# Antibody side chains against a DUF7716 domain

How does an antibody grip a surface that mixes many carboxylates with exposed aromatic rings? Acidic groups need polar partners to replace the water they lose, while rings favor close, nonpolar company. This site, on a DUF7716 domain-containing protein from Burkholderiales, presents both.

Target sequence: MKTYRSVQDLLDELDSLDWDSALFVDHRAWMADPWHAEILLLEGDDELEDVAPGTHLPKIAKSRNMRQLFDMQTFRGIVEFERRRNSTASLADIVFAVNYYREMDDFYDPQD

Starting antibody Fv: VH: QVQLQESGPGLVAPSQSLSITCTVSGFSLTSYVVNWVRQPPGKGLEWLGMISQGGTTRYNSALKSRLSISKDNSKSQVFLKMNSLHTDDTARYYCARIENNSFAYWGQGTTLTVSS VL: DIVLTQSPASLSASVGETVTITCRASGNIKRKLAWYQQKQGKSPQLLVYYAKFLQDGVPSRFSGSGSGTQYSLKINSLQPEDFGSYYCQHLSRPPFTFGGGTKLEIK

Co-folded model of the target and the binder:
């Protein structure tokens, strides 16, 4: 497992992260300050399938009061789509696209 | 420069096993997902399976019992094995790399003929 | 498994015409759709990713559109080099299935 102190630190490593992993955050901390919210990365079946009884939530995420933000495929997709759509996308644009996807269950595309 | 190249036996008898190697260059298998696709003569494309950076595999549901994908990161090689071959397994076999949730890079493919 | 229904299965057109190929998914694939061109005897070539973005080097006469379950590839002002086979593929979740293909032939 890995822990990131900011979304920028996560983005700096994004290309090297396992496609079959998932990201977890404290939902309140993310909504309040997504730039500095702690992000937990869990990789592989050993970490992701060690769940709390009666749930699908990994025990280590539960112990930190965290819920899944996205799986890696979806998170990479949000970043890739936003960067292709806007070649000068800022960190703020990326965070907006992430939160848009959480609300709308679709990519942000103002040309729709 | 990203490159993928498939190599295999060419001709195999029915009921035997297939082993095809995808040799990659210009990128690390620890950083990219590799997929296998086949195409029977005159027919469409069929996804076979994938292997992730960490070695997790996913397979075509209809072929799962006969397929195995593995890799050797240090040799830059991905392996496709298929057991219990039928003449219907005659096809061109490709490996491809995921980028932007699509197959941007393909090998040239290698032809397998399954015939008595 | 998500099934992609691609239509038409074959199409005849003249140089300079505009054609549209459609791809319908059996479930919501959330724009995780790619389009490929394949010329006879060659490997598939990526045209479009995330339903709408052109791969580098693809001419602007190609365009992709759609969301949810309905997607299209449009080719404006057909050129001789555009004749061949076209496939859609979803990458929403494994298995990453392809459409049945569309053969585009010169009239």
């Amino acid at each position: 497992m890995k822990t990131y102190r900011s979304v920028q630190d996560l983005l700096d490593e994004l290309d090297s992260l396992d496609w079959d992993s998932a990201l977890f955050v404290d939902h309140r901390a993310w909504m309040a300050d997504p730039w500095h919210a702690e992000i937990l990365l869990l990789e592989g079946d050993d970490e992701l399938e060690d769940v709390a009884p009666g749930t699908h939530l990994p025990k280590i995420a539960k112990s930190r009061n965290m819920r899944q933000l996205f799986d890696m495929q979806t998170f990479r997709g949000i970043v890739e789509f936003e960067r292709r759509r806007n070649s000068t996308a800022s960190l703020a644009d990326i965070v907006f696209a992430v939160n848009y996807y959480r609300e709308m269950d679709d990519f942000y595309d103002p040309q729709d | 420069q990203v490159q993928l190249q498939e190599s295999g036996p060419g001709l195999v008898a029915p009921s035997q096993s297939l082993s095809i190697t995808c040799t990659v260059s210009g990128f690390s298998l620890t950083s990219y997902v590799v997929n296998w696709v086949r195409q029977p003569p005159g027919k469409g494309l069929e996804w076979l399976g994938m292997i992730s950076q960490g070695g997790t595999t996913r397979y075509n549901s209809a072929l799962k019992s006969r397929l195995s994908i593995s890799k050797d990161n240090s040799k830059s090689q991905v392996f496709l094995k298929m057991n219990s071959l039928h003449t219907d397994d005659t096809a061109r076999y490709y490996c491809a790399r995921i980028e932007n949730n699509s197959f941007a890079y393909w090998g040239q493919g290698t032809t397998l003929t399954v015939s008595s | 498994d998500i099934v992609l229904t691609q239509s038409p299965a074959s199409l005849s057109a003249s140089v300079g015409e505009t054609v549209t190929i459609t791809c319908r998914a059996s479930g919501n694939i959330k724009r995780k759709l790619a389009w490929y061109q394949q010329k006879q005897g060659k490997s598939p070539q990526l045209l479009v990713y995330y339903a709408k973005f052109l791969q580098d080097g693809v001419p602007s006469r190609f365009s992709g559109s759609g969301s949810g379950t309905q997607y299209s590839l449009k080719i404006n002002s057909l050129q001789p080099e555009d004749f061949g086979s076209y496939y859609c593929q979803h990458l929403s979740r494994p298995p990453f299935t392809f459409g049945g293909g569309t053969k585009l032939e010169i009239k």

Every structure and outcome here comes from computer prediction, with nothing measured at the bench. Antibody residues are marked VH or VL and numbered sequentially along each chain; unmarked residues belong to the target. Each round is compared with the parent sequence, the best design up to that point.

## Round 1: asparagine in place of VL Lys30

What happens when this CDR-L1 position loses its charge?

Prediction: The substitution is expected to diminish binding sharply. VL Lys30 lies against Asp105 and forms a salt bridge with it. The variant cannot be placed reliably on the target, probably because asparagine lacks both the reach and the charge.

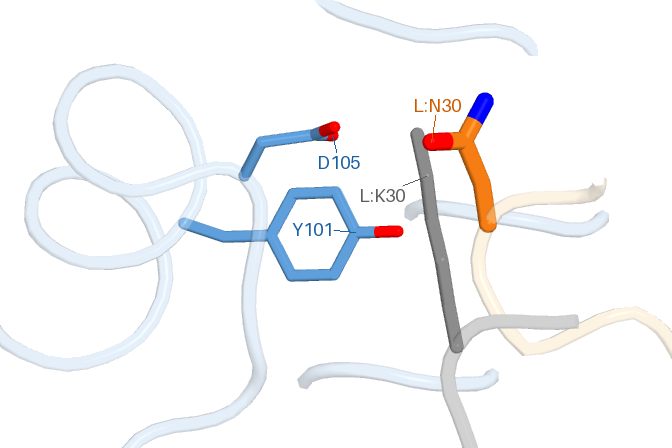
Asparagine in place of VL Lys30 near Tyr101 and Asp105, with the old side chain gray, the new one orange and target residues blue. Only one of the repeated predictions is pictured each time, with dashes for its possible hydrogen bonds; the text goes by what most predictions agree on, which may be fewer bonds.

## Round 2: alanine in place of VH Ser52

**Exercise goal:** Out of the preceding entries, pull every line containing the string "domain".

**Exercise response:**
# Antibody side chains against a DUF7716 domain
How does an antibody grip a surface that mixes many carboxylates with exposed aromatic rings? Acidic groups need polar partners to replace the water they lose, while rings favor close, nonpolar company. This site, on a DUF7716 domain-containing protein from Burkholderiales, presents both.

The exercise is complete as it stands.